Now, my leg was singing Ervenzian opera, and my head felt like somebody’d replaced the bones with iron, and there were all kinds of bruises I was only starting to feel. But my body still remembered how knife fights worked, and Church Door didn’t look like he was planning so much on fighting as just cutting. His fucking mistake.

I dodged his first swing at me, and that made the bastard laugh. Be laughing out the other side of your face in a minute, I thought, but I knew I had to end this quick, before he either got bored or realized he was outclassed and called his goons in again to hold me down.

So the next swing I dodged inside instead of out, jammed his wrist, got the knife, and drove it back between my own elbow and side and into his gut. I rolled myself clear because jumping would have been just begging for my leg to take me down. Up on my feet again, turned around, and Church Door was staring at me with this look on his face that said plain as daylight how that wasn’t what was supposed to happen. Then his knees buckled and he pitched forward, driving the knife further into his belly with his own weight. If he wasn’t dead now, he would be soon.

I looked around at the five goons. They were staring at me like a bunch of cows, but at least it didn’t look like none of them were getting any bright ideas.

I said, slow and careful, “I ain’t got no fight with the rest of y’all. ‘Less you make me.”

After a second, the one called Griff, the one who’d given Church Door his knife, shook his head.

“Good. And the law don’t hear about the body, right?”

One of the others spat. “Law don’t give a shit.”

“Okay. Then I’m gonna leave and you ain’t gonna follow me and we ain’t ever gonna see each other again. Okay?”

This time they all nodded. I backed to the door, slow and careful, and they stood there and watched me go.
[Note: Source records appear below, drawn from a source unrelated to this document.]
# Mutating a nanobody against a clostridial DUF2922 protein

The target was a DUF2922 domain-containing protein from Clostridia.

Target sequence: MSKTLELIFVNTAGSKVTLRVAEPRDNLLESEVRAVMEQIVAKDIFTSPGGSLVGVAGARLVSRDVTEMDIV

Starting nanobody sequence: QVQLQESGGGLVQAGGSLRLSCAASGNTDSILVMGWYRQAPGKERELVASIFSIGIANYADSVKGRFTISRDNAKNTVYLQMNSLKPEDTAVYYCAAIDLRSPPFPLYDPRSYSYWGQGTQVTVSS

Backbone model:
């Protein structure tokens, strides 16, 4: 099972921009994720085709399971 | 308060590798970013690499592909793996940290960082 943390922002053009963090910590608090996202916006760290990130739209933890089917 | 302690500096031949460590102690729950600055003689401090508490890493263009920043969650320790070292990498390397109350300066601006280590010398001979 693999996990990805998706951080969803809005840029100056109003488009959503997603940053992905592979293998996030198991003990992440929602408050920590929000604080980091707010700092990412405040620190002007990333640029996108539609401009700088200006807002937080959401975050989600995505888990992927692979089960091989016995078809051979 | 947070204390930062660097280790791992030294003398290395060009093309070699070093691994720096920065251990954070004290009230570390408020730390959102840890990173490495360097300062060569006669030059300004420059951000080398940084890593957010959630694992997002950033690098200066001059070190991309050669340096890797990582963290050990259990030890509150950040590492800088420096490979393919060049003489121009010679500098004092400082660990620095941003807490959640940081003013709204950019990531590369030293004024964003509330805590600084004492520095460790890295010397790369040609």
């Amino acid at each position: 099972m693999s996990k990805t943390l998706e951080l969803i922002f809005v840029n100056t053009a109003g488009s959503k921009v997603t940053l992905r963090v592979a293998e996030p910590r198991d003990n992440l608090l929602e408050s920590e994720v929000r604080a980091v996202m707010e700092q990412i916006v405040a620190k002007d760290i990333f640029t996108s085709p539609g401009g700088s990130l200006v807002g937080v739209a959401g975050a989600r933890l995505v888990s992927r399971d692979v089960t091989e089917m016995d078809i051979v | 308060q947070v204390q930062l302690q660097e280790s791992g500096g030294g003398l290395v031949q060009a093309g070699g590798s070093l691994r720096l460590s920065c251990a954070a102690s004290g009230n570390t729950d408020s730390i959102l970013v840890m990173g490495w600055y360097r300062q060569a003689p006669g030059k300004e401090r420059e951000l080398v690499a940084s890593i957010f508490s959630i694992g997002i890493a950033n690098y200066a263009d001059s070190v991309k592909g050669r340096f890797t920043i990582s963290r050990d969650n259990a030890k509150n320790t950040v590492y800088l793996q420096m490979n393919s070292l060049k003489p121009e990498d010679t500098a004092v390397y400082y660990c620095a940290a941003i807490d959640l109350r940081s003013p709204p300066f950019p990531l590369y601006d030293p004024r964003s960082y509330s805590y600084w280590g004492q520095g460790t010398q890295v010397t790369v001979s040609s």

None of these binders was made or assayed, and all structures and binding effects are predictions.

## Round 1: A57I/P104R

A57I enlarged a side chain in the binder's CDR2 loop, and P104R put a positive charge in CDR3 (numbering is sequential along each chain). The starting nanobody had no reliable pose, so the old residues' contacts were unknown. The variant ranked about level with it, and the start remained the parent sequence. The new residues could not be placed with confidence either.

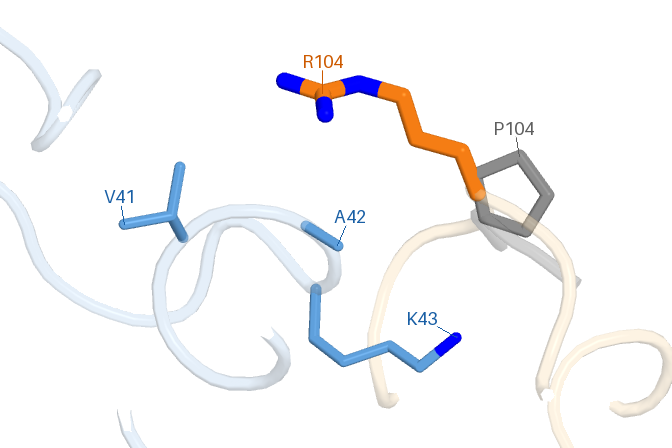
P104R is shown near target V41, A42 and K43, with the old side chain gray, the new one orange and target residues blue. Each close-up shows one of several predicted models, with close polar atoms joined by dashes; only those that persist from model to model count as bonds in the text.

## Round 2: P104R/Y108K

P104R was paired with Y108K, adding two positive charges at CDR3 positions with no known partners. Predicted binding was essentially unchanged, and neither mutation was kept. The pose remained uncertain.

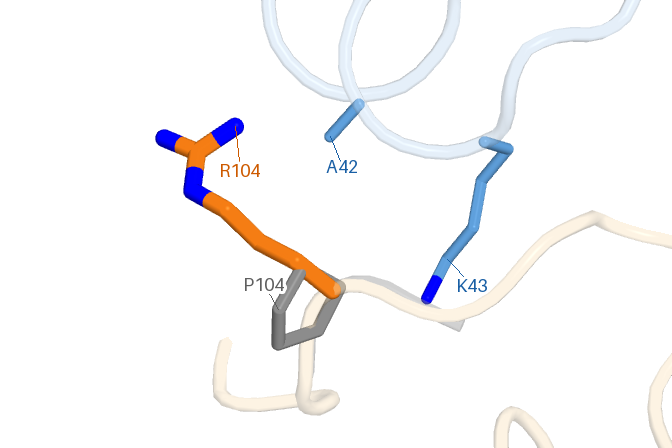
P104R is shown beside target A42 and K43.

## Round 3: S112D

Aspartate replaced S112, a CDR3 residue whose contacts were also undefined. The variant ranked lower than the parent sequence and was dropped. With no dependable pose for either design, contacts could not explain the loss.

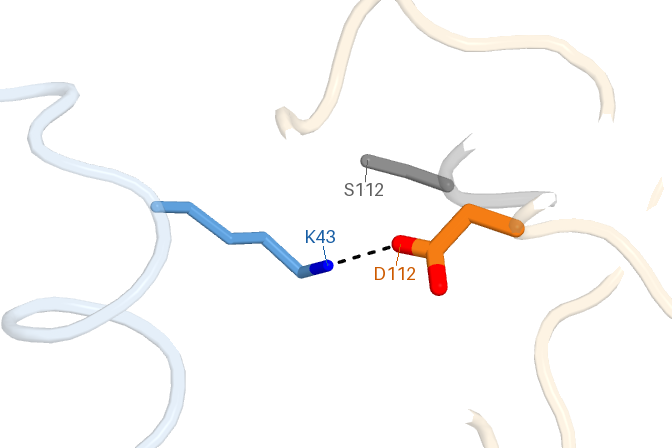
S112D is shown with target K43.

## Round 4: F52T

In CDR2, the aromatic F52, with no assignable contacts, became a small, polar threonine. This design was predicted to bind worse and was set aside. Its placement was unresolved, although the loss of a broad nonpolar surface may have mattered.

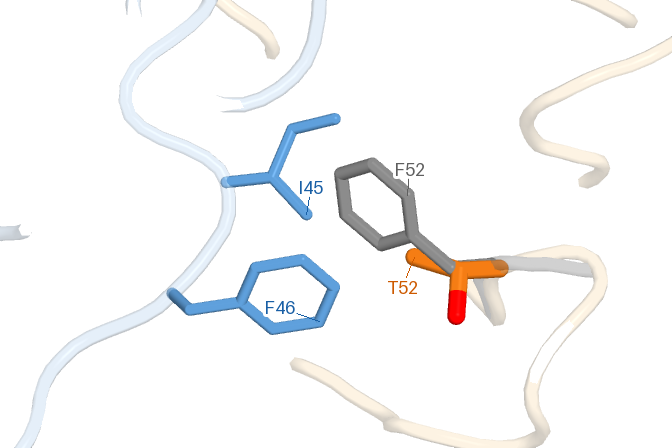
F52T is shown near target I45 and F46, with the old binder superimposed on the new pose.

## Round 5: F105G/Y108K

Like cows.

I slammed the door shut behind me and set off north, wishing like fuck that I could run.

Felix

The Pig-whistle had seen better days, but the rooms were large, clean, and comfortable. Their rates were reasonable, though sadly not reasonable enough that Mildmay and I could afford separate rooms. Arakhne’s funds seemed to be plentiful; she bespoke a room for herself under the name Phaëthon Yarth and then followed me up to the room Mildmay and I would share.
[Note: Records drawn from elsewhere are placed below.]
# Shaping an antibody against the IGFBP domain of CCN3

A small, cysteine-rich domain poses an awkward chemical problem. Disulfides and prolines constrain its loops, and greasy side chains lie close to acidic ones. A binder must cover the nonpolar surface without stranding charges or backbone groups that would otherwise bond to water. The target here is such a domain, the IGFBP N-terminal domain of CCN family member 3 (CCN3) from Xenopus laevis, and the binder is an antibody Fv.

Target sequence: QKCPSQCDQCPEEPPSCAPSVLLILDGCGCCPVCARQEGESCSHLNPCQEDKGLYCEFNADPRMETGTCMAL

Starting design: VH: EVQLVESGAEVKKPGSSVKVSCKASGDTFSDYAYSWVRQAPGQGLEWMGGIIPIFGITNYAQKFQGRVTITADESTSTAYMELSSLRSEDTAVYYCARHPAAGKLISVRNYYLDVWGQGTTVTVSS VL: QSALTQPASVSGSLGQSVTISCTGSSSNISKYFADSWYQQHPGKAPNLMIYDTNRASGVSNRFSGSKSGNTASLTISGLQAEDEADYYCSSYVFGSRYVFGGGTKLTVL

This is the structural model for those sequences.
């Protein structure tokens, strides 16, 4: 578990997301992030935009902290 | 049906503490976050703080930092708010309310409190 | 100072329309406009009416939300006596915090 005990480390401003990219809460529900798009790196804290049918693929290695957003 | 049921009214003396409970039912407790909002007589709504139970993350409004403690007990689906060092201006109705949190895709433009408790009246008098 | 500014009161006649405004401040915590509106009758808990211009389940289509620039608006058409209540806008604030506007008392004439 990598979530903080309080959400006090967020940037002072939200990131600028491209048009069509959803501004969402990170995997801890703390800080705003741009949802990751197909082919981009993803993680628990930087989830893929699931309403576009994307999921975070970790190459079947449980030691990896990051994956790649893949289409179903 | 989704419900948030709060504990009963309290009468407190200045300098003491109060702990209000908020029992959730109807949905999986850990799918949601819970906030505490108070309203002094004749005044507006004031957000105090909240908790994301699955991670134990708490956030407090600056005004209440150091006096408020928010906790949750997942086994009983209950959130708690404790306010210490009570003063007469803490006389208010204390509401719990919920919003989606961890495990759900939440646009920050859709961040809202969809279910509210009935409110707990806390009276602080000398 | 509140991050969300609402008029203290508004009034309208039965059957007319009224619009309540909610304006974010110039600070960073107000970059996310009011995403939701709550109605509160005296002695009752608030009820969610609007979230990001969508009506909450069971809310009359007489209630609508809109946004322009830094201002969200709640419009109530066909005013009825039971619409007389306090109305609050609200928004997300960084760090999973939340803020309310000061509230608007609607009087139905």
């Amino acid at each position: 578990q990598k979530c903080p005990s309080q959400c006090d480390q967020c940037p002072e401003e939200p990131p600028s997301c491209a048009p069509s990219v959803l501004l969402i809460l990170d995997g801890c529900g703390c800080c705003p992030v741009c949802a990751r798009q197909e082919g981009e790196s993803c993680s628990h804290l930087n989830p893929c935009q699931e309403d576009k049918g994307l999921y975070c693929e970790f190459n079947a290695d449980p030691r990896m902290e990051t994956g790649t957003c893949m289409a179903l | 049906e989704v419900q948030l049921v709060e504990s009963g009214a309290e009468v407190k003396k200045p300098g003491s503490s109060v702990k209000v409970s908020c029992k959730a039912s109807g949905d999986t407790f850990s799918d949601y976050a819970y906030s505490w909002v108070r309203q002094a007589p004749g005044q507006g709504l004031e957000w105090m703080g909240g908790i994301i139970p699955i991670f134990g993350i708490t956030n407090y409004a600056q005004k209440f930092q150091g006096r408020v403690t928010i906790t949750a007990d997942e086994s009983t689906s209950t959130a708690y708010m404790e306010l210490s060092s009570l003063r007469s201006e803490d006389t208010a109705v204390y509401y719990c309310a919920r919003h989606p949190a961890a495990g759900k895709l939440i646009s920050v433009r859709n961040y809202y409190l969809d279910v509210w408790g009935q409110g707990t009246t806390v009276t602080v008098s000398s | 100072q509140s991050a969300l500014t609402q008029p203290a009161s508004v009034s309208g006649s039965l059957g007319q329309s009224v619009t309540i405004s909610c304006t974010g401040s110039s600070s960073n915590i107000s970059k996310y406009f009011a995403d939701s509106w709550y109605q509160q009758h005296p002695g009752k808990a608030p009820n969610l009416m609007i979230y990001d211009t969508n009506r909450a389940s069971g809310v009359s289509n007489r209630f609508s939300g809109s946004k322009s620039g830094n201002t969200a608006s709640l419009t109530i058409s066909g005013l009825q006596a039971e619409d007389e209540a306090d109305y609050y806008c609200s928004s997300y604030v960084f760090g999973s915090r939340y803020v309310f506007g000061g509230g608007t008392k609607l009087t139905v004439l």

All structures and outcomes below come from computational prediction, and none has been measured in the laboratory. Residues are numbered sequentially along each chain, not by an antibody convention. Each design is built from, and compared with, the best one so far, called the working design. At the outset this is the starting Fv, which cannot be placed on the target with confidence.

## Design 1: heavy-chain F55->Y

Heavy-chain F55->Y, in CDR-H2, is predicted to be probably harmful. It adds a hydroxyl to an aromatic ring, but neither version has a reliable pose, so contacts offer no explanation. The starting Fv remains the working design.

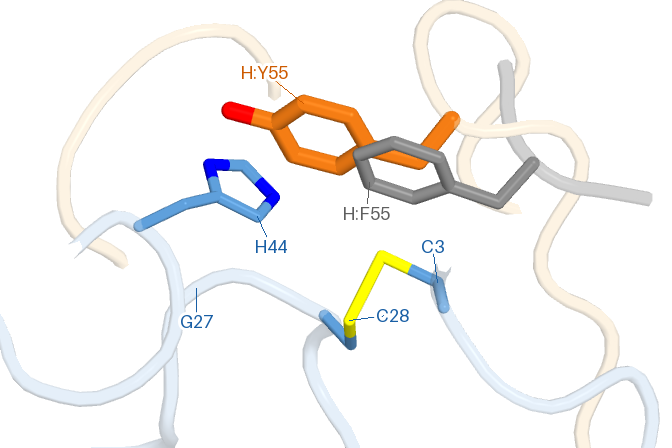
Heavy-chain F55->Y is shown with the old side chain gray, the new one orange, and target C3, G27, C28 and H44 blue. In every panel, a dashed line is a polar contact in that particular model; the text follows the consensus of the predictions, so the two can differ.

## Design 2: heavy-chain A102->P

I longed with all my heart to tell her to go away, longed to have the chance to do more than merely check that my rings were all in their case, all unharmed, but she was still wide-eyed and skittish, and it was clear I would have had to use force to get her on the other side of the door.

I took my shoes off and lay down. She perched on the chair by the window and kept an anxious watch on the street. She tried once or twice to engage me in conversation, but I pretended to be sleepy and she gave up, only sighing deeply from time to time to remind me of the burdens under which she labored.